Um, tell that to Ukraine now.
One of the more shocking episodes to emerge from the end of a half century of enmity was the civil war in Yugoslavia. Ancient hatreds re-rose to the fore as incredibly barbaric acts of violence against civilians were employed by all sides in the early to mid 1990s. I recall a Doonesbury cartoon of the era in which an American reporter asks a cab driver why there was so much hatred: the cabbie replied that it was personal as he was nursing a grudge for his family which dated back to the 14th century!
Acts of violence predated the dissolution of Yugoslavia.
On this day in 1971
Two men entered the Yugoslav Embassy in Stockholm, Sweden and grabbed Ambassador Vladimir Rolovic. The original plan was to hold him hostage in exchange for a Croat terrorist but the men put a gun in the diplomat’s mouth and pulled the trigger when Swedish police arrived.

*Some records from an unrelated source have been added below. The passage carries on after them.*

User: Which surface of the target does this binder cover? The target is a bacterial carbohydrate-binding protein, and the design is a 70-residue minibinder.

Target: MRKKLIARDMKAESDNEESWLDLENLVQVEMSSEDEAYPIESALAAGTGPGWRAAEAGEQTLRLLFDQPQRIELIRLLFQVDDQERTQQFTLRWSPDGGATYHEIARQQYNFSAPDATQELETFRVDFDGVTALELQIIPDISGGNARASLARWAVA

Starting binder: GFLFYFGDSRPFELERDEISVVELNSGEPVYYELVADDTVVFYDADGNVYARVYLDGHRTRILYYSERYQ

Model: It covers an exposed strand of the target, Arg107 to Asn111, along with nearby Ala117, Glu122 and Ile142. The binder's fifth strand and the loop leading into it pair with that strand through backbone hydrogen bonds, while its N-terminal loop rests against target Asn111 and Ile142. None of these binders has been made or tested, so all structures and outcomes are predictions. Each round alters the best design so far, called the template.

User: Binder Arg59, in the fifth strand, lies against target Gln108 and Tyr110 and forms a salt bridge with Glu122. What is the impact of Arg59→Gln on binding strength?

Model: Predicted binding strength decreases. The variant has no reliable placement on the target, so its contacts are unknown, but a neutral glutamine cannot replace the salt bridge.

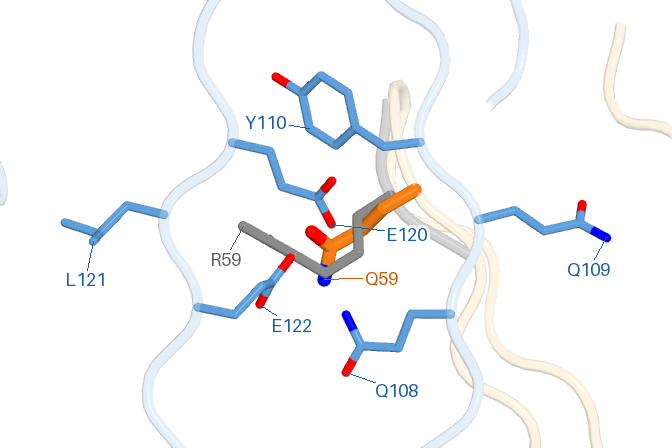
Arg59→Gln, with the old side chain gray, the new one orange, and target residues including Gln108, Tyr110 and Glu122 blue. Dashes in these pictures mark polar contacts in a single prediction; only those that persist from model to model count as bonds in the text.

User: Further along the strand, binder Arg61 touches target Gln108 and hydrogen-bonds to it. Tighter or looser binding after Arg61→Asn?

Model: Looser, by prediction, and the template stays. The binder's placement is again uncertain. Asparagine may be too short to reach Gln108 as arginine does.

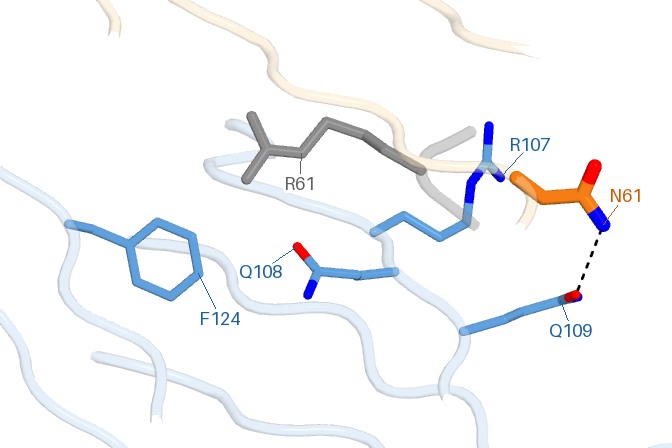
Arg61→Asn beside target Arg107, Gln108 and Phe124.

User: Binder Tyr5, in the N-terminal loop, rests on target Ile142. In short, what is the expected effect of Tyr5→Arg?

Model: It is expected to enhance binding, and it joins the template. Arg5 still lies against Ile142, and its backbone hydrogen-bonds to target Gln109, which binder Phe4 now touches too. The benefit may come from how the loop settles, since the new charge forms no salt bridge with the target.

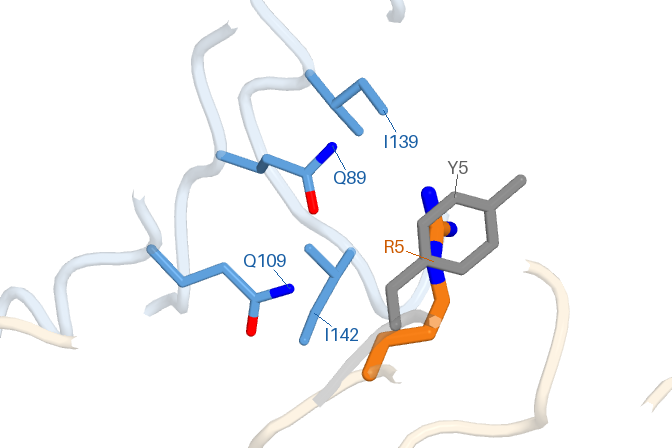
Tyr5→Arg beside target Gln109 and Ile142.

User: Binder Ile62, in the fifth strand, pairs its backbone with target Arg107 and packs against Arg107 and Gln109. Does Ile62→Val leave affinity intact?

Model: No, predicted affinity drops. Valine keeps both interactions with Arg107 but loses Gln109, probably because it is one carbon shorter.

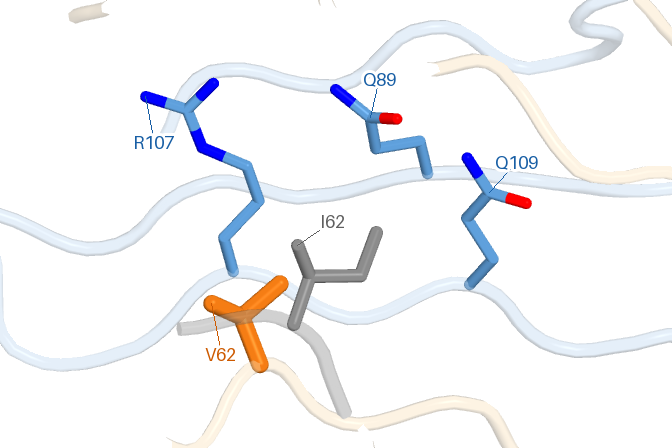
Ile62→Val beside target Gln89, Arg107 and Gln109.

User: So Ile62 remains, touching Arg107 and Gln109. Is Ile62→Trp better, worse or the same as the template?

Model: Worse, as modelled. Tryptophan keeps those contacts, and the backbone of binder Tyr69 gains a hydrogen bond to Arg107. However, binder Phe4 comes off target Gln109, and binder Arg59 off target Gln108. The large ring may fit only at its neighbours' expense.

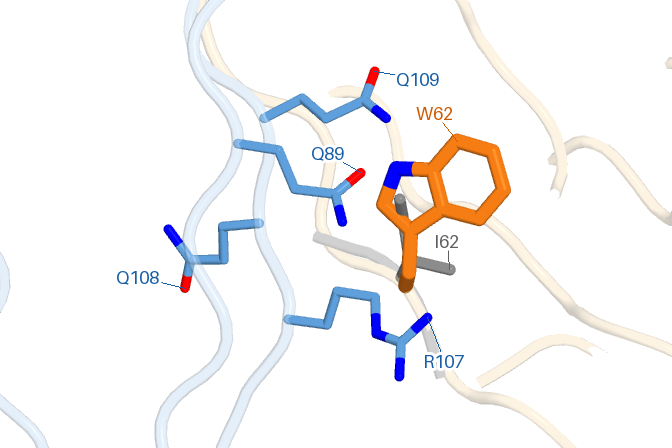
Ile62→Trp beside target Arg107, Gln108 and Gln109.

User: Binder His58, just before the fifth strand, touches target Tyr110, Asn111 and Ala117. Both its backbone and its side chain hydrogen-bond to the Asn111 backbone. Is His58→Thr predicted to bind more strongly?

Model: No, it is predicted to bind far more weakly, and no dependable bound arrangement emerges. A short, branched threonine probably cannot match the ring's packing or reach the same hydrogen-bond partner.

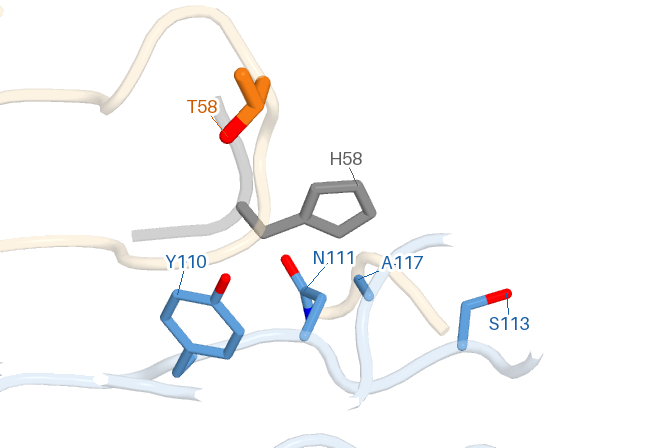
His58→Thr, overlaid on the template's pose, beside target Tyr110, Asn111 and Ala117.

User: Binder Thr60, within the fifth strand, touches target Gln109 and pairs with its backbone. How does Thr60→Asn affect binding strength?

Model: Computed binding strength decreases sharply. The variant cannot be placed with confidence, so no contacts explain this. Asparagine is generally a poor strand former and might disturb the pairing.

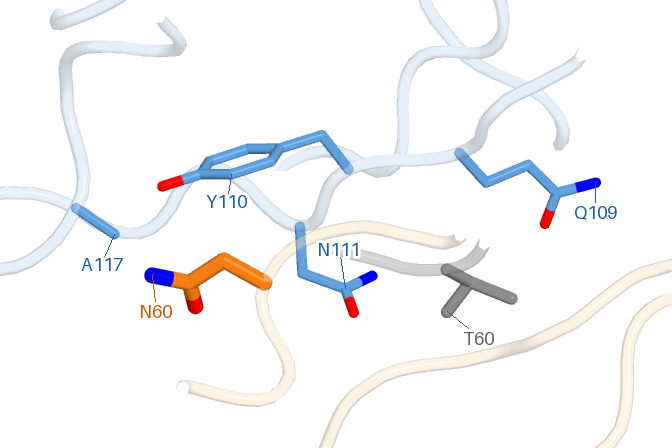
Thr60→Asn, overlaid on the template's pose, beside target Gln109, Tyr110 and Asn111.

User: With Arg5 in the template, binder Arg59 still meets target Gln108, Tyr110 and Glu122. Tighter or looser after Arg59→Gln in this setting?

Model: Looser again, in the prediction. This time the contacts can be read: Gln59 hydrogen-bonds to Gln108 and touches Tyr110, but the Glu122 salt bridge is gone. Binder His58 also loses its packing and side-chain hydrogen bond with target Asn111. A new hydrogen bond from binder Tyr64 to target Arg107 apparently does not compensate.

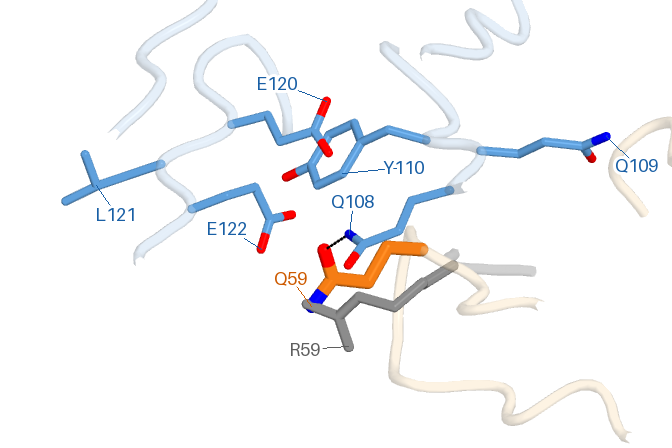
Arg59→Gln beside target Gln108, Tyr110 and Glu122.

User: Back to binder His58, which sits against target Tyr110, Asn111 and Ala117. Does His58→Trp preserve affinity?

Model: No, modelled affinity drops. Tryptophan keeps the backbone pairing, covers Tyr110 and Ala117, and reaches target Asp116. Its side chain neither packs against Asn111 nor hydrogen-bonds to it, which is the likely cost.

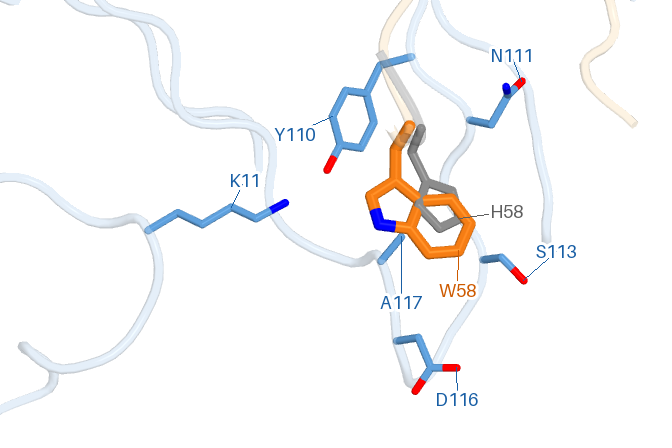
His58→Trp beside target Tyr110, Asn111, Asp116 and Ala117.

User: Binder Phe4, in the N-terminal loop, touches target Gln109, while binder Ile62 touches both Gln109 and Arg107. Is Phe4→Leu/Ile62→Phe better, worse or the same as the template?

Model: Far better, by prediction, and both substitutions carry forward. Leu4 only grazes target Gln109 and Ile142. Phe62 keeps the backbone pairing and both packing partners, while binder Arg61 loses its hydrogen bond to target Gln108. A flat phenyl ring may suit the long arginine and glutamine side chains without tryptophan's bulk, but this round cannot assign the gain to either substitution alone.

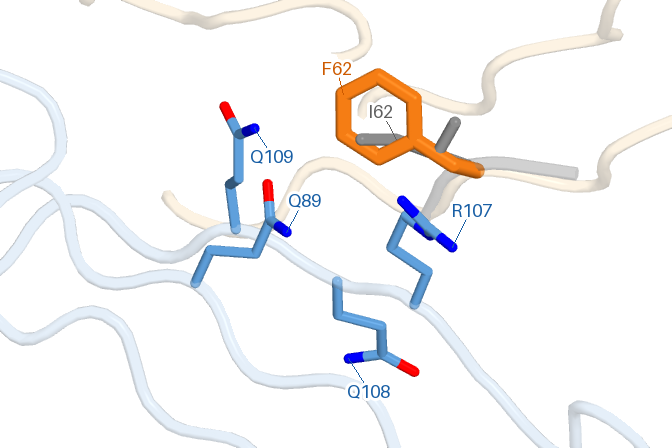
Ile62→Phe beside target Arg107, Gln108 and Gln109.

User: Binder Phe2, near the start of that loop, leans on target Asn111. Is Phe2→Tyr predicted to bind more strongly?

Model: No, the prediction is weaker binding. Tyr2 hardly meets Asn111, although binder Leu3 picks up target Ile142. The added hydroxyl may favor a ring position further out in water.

Long live the independent state of Croatia!Terrorist Miro Barešić as he was arrested by police
Barešić and his partner in crime Andelko Brajković were convicted of murder and began serving their sentences at a Swedish high security prison but were released a year later as part of a demand made by the hijackers of a domestic airline at Sweden’s Bulltofta airport. Judging by the news coming out of the Balkans a half century on not much has changed.